If all thus benefit, so too should they collectively be responsible for upholding the principles of comity. I further believe that Members of the other place have a greater need of privilege protection than Members here in your Lordships’ House. MPs face re-election to retain their place in Parliament; Members of this largely appointed House do not. This in turn seems to place a greater obligation on this House to abide very closely by the carefully structured rules of sub judice and the essential principles of comity.
Noble Lords should be careful never to use parliamentary privilege which might not be prayed in use in the other place. Although this House no longer includes the Appellate Committee, I like to feel that there remains a deep commitment to upholding the rule of law coursing through the veins of this House.
I fully endorse the description of the 1999 Joint Committee on Parliamentary Privilege that the legislature and the judiciary are, in their respective spheres, estates of the realm of—I stress this—equal status.

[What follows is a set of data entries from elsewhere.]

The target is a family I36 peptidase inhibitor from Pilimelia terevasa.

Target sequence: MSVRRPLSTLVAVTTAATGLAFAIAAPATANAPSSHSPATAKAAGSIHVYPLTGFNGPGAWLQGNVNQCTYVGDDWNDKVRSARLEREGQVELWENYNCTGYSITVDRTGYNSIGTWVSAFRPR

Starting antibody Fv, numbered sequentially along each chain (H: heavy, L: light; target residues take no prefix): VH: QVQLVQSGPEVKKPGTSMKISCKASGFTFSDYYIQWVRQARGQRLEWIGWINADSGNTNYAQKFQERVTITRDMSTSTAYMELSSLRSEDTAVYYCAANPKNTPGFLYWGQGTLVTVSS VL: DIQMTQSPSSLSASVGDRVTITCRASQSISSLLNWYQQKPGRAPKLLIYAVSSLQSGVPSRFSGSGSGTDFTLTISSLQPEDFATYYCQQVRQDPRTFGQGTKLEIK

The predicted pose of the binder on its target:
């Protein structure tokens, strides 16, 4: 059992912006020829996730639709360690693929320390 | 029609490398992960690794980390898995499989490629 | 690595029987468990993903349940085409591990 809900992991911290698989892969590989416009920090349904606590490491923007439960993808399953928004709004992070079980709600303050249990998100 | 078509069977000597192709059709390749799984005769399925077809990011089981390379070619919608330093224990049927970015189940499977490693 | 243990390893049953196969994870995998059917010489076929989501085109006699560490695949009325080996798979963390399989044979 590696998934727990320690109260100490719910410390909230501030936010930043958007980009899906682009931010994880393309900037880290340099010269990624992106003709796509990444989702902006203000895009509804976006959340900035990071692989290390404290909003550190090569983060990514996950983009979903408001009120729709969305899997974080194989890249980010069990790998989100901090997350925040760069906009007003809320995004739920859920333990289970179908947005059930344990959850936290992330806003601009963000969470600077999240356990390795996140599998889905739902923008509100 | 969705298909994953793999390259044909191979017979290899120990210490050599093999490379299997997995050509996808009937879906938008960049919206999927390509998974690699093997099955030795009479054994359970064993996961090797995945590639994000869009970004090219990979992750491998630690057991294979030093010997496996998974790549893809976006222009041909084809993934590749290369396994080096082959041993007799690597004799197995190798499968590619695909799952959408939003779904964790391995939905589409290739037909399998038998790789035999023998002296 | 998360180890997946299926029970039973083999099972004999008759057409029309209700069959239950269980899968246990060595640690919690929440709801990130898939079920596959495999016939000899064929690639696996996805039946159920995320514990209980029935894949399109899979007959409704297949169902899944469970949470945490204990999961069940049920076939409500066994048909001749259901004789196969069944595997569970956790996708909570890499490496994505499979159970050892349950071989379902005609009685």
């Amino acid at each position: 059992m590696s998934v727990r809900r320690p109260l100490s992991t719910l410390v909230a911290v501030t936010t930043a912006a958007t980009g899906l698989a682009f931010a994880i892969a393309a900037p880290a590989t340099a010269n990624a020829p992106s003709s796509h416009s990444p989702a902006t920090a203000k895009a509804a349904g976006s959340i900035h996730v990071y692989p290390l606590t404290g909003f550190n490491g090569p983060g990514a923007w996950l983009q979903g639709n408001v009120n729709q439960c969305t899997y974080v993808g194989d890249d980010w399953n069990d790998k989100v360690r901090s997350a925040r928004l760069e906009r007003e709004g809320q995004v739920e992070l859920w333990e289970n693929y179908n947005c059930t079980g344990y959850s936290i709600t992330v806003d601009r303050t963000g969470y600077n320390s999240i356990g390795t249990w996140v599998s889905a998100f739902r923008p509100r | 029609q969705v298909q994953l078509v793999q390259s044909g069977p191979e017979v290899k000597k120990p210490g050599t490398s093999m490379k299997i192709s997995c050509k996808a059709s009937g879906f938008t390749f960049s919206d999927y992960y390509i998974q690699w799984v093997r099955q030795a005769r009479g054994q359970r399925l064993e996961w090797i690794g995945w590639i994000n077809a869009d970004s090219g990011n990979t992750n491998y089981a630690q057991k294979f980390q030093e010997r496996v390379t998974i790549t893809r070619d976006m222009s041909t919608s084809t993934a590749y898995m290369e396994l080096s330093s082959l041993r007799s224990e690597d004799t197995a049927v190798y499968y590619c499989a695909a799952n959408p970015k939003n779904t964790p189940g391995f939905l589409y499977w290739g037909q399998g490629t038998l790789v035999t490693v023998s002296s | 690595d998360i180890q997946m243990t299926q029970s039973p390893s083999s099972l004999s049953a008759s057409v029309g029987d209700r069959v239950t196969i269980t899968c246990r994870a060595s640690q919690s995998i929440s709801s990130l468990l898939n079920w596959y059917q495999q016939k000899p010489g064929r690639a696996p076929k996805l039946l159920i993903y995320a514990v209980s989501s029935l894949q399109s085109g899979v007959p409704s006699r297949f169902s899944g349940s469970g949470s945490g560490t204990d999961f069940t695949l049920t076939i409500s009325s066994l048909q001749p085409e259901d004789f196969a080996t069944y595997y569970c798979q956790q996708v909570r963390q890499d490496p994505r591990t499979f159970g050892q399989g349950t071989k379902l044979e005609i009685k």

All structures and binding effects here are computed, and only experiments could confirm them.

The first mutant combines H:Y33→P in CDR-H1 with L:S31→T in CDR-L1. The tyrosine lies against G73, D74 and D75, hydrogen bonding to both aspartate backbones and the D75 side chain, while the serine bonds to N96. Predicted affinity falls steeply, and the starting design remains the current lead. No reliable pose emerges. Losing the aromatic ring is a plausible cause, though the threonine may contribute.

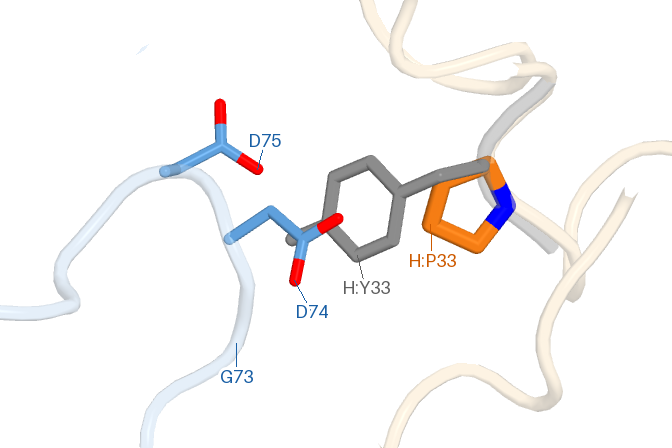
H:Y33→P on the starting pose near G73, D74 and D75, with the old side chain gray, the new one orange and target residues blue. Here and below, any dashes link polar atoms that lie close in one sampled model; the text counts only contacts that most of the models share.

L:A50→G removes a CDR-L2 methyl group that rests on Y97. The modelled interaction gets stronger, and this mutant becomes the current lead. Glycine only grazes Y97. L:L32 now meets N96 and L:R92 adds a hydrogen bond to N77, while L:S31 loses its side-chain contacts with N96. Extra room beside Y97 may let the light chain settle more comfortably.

As the Joint Committee on Privacy and Injunctions concluded in 2012, there should be a presumption that,
“court orders are respected in Parliament”.
Should a Member of either House decide not to comply, he or she should,
“demonstrate that it is in the public interest”.
But there is more than one “public interest” at stake here. Undoubtedly the upholding of the rule of law—not least injunctions—is a clear public interest. What seems to be missing is what else may be honourably brigaded together under the heading “public interest”.
I do not think it upholds the unique importance of the rule of law to claim, for example, that totally different, additional, even contrary “public interests” coexist in any equivalent way: say, some issue, or some persons, that have been the subject of a media onslaught of hearsay and innuendo and which must be further highlighted and enlarged upon by means of parliamentary privilege. That seems to besmirch the importance and value of this unique privilege. Public interest is widely defined in common law, but in relation to parliamentary privilege, should it not be seen as more for matters of national importance and not just some partisan or parochial interest, let alone a personal or private one?
I will make one final point. A truth, from time immemorial, is that one should not blame the messenger if the message is not to one’s liking. However, in these Brexit-charged days, this dictum seems to be more and more overlooked—regrettably only last week over the selection of the chair of Wilton Park, when the individual as the messenger, rather than her message, was traduced in a way that did no credit to your Lordships’ House.
I have long believed, and tried to practise, that by extolling the strength of the case that one espouses, rather than only seeking to rubbish that of the opposition, one may be more likely to succeed. To the outside observer, negative attacks on the opposition suggest, subliminally, that one’s own case is weak and lacks the support and commitment to it that one might expect one to have and to express. Reliance on parliamentary privilege gives protection for defaming a person or issue at stake. But it is also fair to ask, when observing on a use of this privilege: has it been about a matter of national and positive value rather than a vehicle for negativism and spite?
To make use of parliamentary privilege—such a unique, omnipotent privilege—requires the House of the user to seek to ensure that its use is never abused. Not to do so in this media-savvy world might ultimately even call into question the medieval provenance of this privilege itself.